> What to do
Among the records below, find the lines that contain "binding" and copy each of them.

[Items listed in a dataset]
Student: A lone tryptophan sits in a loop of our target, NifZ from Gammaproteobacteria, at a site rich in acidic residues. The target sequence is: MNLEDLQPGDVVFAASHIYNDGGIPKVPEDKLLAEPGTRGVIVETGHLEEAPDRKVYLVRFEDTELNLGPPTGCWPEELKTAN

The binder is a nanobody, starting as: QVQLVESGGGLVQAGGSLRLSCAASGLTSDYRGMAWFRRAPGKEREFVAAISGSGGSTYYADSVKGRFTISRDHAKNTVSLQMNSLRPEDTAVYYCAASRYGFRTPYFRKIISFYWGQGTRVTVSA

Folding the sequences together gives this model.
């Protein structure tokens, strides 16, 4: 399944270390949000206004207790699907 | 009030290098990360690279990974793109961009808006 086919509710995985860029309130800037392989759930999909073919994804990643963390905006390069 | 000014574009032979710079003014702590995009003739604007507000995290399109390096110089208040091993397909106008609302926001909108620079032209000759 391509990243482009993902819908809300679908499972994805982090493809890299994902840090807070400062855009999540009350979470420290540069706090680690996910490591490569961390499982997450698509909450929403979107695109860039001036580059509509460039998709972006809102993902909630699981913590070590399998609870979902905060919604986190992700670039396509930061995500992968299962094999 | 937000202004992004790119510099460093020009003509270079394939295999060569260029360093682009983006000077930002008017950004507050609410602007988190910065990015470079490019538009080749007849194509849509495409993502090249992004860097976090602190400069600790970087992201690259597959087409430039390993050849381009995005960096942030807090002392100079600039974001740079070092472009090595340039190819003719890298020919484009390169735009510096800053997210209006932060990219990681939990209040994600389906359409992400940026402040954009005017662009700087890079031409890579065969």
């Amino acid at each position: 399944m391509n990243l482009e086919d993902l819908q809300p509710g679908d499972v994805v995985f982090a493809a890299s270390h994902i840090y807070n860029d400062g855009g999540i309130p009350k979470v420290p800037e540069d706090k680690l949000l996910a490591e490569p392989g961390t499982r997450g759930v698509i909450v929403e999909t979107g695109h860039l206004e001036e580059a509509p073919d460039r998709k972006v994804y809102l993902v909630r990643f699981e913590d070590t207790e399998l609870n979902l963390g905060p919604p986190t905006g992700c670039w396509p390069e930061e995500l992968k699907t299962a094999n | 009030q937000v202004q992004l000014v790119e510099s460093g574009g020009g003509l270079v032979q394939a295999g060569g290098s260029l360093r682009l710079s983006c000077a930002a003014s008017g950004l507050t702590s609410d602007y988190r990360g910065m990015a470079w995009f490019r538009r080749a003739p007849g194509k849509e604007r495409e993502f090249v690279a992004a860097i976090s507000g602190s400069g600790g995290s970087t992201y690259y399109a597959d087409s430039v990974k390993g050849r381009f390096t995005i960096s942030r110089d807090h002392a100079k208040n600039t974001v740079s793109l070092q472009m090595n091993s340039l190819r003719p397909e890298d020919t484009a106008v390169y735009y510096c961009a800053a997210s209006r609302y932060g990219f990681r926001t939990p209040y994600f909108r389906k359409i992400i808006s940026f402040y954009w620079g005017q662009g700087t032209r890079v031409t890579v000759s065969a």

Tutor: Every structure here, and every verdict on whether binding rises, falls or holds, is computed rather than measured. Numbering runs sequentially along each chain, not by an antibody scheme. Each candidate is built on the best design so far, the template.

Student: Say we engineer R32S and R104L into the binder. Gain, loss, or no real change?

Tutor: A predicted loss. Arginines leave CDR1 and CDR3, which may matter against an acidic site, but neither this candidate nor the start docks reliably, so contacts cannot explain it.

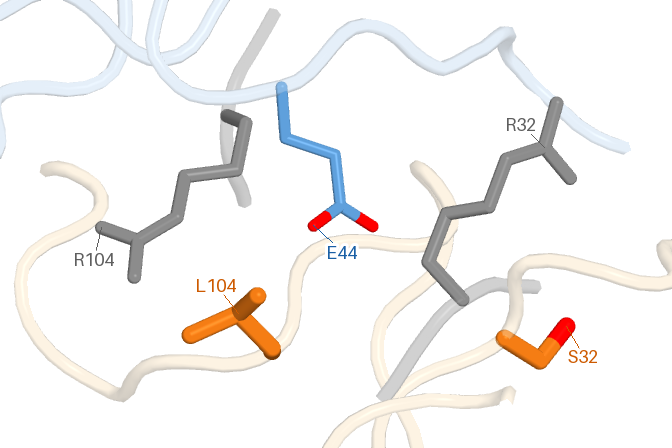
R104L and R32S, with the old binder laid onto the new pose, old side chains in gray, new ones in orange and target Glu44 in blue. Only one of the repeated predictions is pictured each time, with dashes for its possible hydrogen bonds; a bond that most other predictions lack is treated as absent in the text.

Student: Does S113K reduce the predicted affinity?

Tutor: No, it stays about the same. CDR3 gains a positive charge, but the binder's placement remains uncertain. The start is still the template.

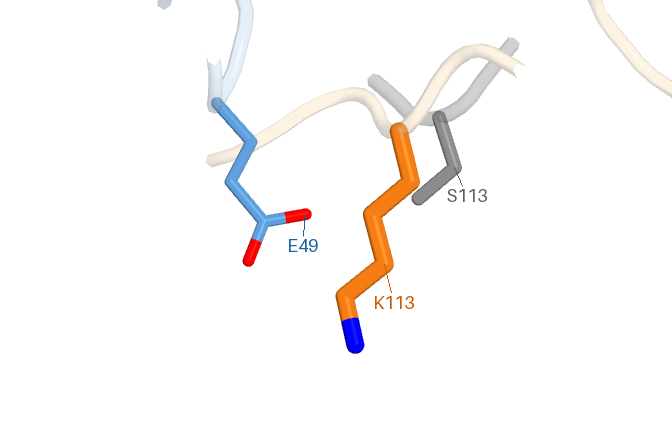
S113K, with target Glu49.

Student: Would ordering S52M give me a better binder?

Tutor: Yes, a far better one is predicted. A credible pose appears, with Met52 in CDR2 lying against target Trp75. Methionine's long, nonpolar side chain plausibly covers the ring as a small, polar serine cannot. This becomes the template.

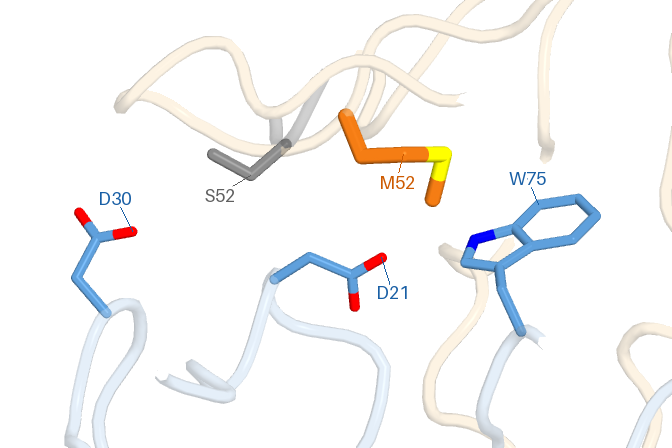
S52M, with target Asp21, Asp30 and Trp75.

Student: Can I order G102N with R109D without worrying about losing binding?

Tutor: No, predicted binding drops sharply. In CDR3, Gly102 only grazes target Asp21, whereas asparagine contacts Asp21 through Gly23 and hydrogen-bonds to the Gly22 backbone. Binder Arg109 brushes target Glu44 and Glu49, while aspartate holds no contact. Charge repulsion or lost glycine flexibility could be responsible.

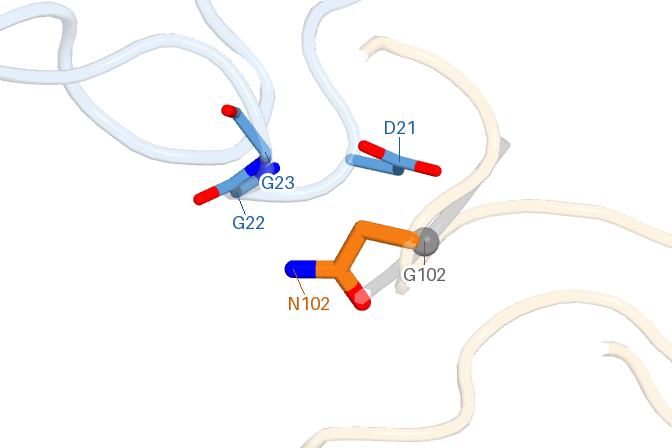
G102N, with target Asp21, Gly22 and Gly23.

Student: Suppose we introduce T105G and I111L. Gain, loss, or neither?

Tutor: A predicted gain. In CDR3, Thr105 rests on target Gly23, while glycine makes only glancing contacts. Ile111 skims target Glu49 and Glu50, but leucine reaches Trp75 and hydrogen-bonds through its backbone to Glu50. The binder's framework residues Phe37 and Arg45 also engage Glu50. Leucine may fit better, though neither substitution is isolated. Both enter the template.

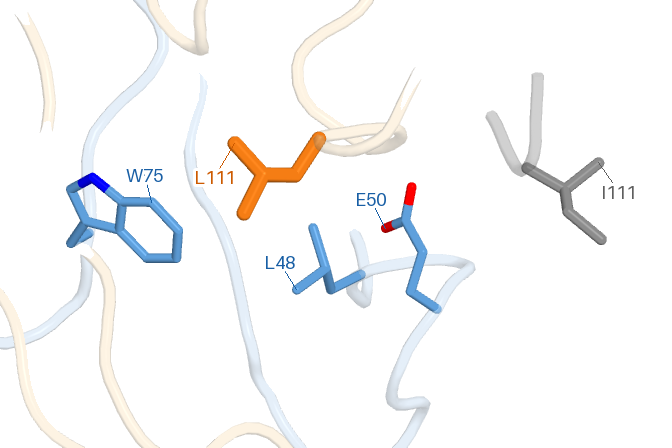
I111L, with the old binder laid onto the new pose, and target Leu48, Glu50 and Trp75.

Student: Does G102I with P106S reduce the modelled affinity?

> Solution for this problem
Tutor: Every structure here, and every verdict on whether binding rises, falls or holds, is computed rather than measured. Numbering runs sequentially along each chain, not by an antibody scheme. Each candidate is built on the best design so far, the template.
Student: Can I order G102N with R109D without worrying about losing binding?
Tutor: No, predicted binding drops sharply. In CDR3, Gly102 only grazes target Asp21, whereas asparagine contacts Asp21 through Gly23 and hydrogen-bonds to the Gly22 backbone. Binder Arg109 brushes target Glu44 and Glu49, while aspartate holds no contact. Charge repulsion or lost glycine flexibility could be responsible.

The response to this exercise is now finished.